Along the way Jean Valjean starts up a successful factory, employs an unwed mother named Fantine, and eventually rescues her daughter Cosette from the unscrupulous Thénardier family.
Although Victor Hugo was a highly successful poet, and in the forefront of the romantic movement, this book met mixed critical reviews yet proved hugely popular with readers around the world.
In 1980 Robert Hossein put together a play based on the book, with music composed by Claude-Michel Schönberg and a libretto by Alain Boublil and Herbert Kretzmer. Colloquially known as “Les Miz,” it would become one of the most successful stage musicals in history.
Now Tom Hooper – using his clout as director of “The King’s Speech,” a film that won four Oscars and earned over $400 million at the box office –  has adapted the play into a movie.
“Les Misérables” is now playing at the Tropic Cinema.
Headlining a great cast are Hugh Jackman (“X-Men”) as Jean Valjean and Russell Crowe (“Gladiator”) as Inspector Javert. Anne Hathaway (“The Dark Knight Rises”) all but steals the show as Fantine, heartbroken as she’s forced to sell her hair and her body to survive. Amanda Seyfried (“Mama Mia”) plays the grownup daughter Cosette. Eddie Redmayne (“My Week With Marilyn”) is Marius, the young revolutionary who loves Cosette. Sacha Baron Cohen (“Borat”) and Helena Bonham Carter (“Sweeney Todd”) are the villainous innkeepers. And Samantha Banks is their daughter Éponine, the once-pampered child who pines for Marius.
If you’ve been paying attention during recent movie trailers, you’ve heard the director and the cast explain why this is a groundbreaking cinematic musical. Rather than lip-synching to pre-recorded tracks, the cast sang the songs live during filming with the orchestra added later. Although this unique live recording method is being touted as “a world’s first,” a few other movie musicals in fact have used this approach.
Nonetheless, it’s a perfect accompaniment to this story. The actors were able to put unusual emotion into the music – acting it. Anne Hathaway’s rendition of the “I Dreamed a Dream” is a showstopper.
“It came right after I cut off my hair so it was a little bit of an intense one-two punch,” says Hathaway, nowadays looking quite fetching in her new pixie ‘do. “It wasn’t my favorite scene to shoot just because there was so much pressure of expectation.”
As she tells it, “I had gone to Tom and said I was starting to feel nervous about a week before. He said: ‘Listen. It’s not an iconic song.
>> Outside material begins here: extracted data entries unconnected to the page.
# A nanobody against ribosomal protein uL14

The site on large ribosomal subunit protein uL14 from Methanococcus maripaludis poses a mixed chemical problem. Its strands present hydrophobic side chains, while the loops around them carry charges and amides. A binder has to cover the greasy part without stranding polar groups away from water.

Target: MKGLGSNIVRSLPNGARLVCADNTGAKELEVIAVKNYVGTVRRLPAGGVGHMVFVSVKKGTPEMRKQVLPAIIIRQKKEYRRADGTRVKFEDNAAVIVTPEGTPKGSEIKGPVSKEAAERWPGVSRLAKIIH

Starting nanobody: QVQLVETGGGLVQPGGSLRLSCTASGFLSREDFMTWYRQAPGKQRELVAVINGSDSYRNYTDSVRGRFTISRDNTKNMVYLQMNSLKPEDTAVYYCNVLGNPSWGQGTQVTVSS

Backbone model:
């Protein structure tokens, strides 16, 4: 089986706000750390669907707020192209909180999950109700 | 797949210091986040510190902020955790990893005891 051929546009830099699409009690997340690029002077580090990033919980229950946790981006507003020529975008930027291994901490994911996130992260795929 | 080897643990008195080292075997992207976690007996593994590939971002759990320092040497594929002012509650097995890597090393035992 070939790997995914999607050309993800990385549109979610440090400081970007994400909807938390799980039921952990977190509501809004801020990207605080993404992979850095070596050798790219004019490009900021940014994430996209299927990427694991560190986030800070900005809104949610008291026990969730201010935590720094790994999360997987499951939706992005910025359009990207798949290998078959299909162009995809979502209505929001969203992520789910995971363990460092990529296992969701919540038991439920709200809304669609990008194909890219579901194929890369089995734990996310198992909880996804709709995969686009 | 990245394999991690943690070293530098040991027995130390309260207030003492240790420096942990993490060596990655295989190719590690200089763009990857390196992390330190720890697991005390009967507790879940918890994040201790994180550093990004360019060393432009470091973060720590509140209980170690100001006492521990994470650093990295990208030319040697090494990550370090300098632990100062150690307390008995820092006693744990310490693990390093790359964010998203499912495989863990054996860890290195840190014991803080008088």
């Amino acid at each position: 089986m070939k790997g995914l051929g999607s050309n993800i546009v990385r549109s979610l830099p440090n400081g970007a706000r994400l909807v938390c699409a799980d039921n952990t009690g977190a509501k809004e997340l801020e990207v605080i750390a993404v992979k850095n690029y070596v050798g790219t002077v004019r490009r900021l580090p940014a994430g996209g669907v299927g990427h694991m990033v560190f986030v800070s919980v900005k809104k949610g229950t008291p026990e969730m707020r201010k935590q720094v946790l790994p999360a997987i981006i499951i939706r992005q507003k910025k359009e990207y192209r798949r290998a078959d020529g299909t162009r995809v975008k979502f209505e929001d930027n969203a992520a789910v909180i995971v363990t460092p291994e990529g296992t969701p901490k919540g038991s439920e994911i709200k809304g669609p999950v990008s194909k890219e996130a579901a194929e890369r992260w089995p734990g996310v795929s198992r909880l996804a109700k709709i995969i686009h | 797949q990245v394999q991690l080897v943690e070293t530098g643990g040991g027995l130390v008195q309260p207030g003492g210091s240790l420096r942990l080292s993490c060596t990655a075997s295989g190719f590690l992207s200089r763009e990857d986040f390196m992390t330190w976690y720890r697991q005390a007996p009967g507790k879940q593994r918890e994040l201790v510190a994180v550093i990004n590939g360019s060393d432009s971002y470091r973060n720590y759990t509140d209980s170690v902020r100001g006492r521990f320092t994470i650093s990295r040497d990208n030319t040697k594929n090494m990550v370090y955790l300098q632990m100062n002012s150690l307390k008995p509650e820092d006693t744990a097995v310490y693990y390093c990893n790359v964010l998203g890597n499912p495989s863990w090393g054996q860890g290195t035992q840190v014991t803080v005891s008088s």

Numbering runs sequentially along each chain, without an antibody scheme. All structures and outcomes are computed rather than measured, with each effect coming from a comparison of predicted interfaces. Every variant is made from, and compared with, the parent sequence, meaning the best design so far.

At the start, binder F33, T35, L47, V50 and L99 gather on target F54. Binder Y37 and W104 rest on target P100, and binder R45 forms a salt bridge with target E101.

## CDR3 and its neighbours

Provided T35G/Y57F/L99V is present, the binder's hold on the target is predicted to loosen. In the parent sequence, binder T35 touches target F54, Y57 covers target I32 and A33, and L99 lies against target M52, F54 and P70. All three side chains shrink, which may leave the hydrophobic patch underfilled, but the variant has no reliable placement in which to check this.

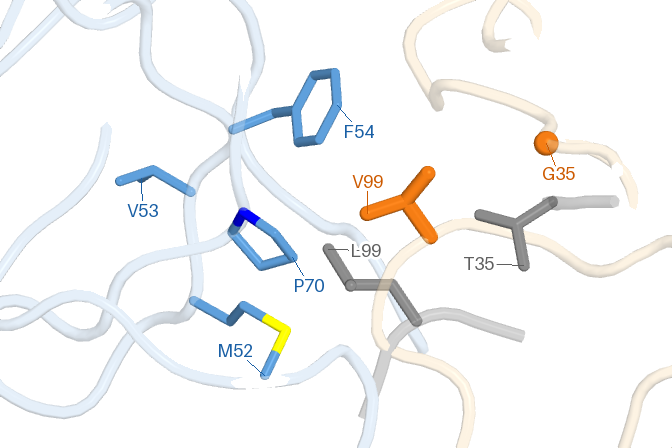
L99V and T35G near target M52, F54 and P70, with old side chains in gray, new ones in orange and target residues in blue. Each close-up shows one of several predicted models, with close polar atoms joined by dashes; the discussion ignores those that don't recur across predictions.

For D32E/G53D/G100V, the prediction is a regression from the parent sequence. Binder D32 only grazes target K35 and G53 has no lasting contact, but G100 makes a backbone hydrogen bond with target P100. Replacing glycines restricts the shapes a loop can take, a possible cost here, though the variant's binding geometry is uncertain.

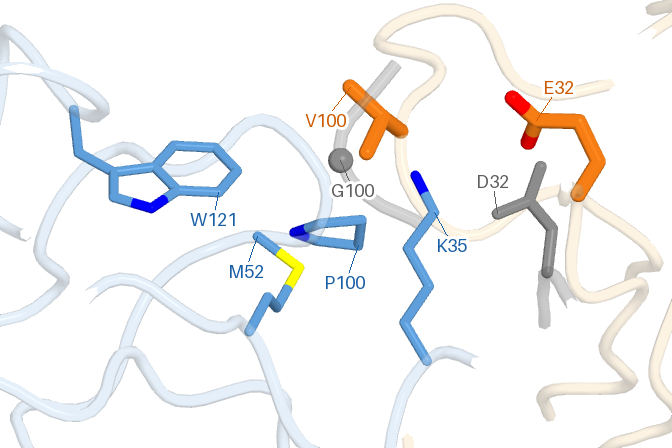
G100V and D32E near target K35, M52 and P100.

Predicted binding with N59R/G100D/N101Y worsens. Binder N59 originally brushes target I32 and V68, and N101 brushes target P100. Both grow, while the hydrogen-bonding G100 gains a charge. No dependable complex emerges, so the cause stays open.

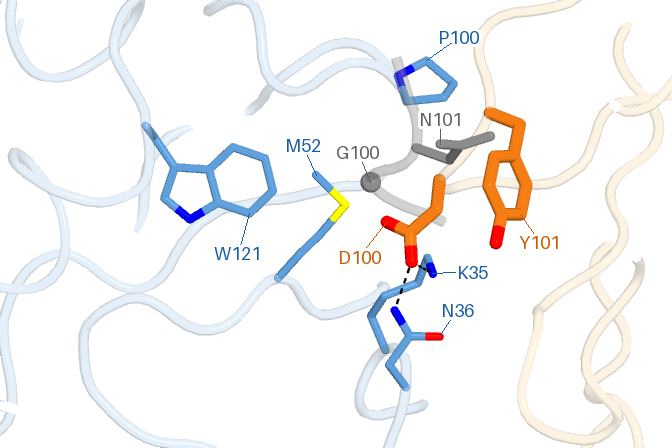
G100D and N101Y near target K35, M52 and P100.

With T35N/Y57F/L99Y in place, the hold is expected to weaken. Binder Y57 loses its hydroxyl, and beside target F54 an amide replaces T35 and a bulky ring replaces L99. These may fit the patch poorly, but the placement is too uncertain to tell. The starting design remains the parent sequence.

You mustn’t think about it like that. It’s this woman's howl. It’s her processing what’s just happened to her.’ But all of a sudden the stakes were raised because there was a camera there and it was going to be forever. I couldn’t stop thinking about how if I messed it up how exposed I would feel.
“So I did the first take and I was so angry with myself because it wasn’t good enough. I had really wanted to come out of the gate and just nail it. I dug in a little deeper and we did the second take and it wasn’t there and I just thought, ‘Oh, God.’ I started the third take and I just said, ‘No, no. Stop. I’m sorry. The balance, it’s off.’ I closed my eyes and I remember thinking, ‘Hathaway, if you do not do this in this moment, you have no right to call yourself an actor. Just do your job.’ I opened my eyes and I’m like (snaps figures): ‘Let’s go.’ And I did it. That was the one that I let rip and that was the one that was in the piece.”
The music will haunt you – and follow you home.